/---

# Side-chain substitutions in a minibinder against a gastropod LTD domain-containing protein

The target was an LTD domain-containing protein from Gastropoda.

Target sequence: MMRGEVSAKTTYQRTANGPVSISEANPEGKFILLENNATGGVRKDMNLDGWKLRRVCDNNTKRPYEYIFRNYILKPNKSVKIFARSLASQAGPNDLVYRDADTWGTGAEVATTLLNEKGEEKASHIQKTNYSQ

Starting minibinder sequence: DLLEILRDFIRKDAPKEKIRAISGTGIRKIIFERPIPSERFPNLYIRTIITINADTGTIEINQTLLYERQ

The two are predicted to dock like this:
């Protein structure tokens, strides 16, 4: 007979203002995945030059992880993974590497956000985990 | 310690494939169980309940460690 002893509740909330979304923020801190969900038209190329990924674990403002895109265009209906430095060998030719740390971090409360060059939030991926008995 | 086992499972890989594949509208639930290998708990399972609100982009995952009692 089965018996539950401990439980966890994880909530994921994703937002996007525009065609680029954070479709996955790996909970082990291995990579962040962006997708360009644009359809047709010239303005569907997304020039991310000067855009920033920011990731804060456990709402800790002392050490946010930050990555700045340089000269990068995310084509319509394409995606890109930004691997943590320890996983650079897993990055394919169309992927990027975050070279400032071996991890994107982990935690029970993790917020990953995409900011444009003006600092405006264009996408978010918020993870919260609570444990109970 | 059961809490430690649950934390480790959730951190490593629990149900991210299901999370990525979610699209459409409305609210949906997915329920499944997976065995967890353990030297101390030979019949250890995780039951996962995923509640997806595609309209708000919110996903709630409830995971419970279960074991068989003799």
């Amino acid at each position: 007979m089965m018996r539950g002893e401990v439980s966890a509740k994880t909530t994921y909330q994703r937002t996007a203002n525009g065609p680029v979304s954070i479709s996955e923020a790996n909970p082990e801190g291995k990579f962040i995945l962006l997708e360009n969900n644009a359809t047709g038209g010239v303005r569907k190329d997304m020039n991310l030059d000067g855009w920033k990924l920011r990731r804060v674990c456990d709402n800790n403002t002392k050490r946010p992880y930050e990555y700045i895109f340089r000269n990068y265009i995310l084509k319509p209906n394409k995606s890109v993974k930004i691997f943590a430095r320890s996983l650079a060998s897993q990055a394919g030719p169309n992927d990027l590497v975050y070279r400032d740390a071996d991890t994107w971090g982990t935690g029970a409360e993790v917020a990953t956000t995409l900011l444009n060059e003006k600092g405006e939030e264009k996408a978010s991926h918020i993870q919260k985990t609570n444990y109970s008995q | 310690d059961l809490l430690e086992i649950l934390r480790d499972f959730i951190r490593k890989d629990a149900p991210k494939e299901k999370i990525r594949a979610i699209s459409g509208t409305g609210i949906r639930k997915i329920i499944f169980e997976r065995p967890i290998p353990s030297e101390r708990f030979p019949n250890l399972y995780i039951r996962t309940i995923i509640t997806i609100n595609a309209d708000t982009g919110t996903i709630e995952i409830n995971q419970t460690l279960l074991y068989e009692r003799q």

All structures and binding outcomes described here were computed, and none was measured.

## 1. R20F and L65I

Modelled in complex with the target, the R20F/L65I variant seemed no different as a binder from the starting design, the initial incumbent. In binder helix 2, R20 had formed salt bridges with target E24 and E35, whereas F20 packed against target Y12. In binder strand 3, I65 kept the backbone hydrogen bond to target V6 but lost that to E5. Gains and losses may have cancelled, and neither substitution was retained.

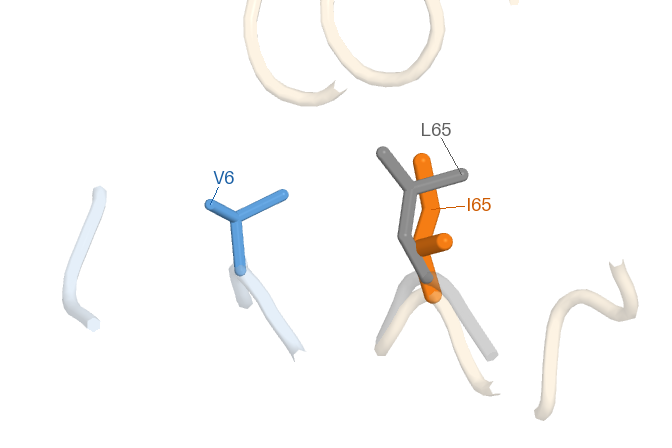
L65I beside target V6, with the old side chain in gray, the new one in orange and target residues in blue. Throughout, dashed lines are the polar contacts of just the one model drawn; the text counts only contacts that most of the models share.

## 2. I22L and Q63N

\---
/---

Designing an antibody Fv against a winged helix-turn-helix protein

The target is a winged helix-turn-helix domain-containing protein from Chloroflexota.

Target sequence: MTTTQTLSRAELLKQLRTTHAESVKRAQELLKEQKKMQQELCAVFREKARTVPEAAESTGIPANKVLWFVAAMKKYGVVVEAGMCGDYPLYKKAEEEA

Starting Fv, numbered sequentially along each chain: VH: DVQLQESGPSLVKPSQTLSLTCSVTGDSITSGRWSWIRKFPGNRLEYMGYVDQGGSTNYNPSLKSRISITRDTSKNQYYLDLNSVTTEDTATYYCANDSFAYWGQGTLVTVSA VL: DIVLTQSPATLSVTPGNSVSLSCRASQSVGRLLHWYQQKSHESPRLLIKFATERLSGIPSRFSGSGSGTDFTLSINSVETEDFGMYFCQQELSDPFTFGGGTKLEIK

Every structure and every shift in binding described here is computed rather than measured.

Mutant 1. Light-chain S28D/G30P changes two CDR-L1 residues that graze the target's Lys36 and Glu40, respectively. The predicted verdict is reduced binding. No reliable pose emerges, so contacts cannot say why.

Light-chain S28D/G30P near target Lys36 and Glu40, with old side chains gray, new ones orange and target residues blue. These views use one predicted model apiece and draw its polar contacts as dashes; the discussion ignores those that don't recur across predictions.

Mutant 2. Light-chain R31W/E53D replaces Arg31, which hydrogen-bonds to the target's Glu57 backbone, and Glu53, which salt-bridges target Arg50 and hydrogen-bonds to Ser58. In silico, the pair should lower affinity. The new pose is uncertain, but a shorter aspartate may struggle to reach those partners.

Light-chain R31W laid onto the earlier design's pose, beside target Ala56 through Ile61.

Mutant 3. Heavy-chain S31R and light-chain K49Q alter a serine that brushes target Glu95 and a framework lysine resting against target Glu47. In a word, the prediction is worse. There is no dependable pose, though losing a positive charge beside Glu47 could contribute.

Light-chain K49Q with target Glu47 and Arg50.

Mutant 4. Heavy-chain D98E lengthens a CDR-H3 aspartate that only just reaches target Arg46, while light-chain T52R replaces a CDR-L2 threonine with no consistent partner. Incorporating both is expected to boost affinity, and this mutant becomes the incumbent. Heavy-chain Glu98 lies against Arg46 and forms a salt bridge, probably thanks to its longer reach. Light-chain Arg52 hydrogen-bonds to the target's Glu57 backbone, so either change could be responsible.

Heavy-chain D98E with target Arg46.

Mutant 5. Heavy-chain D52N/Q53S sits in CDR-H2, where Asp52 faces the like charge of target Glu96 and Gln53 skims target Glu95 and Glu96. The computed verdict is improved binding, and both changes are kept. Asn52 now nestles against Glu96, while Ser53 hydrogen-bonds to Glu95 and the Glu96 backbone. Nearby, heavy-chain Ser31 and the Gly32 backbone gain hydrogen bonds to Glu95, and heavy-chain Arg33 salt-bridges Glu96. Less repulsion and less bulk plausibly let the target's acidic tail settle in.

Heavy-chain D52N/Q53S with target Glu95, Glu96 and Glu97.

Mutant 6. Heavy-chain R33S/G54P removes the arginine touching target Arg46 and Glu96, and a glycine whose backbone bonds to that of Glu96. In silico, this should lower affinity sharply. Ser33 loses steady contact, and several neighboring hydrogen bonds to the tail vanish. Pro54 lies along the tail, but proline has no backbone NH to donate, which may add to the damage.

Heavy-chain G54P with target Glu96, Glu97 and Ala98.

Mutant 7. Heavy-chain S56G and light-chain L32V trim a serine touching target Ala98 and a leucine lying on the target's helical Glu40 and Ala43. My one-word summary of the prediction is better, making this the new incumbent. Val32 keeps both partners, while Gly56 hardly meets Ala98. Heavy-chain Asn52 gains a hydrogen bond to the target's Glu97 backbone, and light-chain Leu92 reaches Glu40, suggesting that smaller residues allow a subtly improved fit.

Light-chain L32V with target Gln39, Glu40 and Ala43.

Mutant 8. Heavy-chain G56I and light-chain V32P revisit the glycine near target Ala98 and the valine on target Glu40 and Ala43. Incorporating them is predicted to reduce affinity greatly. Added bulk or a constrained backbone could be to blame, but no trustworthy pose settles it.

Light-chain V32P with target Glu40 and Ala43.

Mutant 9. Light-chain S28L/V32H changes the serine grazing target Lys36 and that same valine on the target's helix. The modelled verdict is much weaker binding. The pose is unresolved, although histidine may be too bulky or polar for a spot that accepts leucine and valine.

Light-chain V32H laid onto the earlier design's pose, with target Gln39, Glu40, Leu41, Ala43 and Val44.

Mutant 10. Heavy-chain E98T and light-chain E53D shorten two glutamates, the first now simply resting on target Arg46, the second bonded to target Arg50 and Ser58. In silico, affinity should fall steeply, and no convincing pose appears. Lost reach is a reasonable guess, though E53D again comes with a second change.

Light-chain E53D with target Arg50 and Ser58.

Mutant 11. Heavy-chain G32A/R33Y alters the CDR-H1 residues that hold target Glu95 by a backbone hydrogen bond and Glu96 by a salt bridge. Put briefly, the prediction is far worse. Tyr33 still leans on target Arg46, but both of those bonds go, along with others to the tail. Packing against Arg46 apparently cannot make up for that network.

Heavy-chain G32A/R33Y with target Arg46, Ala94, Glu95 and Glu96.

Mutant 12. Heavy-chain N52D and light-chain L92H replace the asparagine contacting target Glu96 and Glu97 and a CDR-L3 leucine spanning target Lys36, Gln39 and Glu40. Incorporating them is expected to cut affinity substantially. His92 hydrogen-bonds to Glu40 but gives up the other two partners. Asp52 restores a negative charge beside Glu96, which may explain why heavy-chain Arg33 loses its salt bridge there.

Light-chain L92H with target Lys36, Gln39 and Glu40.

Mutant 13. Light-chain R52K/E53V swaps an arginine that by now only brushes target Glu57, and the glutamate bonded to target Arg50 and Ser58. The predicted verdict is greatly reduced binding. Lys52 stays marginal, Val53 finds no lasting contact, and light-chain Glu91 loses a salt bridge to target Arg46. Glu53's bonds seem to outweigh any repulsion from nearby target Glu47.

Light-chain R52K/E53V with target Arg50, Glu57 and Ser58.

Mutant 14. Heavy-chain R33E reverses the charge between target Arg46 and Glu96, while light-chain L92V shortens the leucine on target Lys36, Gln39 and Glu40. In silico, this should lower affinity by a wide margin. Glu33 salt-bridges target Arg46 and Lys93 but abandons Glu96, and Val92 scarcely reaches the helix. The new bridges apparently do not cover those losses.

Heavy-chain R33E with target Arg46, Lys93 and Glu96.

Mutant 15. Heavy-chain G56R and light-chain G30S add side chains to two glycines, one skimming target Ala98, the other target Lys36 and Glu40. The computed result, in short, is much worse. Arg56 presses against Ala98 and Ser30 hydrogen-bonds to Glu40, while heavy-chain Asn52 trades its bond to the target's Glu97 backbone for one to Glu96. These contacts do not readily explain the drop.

\---

> Exercise instructions
Within the data above, the lines from the one with "Light-chain V32H laid" to the one with "Heavy-chain G32A/R33Y with" must be repeated exactly; no other line belongs in the answer.

> Expected answer
Light-chain V32H laid onto the earlier design's pose, with target Gln39, Glu40, Leu41, Ala43 and Val44.

Mutant 10. Heavy-chain E98T and light-chain E53D shorten two glutamates, the first now simply resting on target Arg46, the second bonded to target Arg50 and Ser58. In silico, affinity should fall steeply, and no convincing pose appears. Lost reach is a reasonable guess, though E53D again comes with a second change.

Light-chain E53D with target Arg50 and Ser58.

Mutant 11. Heavy-chain G32A/R33Y alters the CDR-H1 residues that hold target Glu95 by a backbone hydrogen bond and Glu96 by a salt bridge. Put briefly, the prediction is far worse. Tyr33 still leans on target Arg46, but both of those bonds go, along with others to the tail. Packing against Arg46 apparently cannot make up for that network.

Heavy-chain G32A/R33Y with target Arg46, Ala94, Glu95 and Glu96.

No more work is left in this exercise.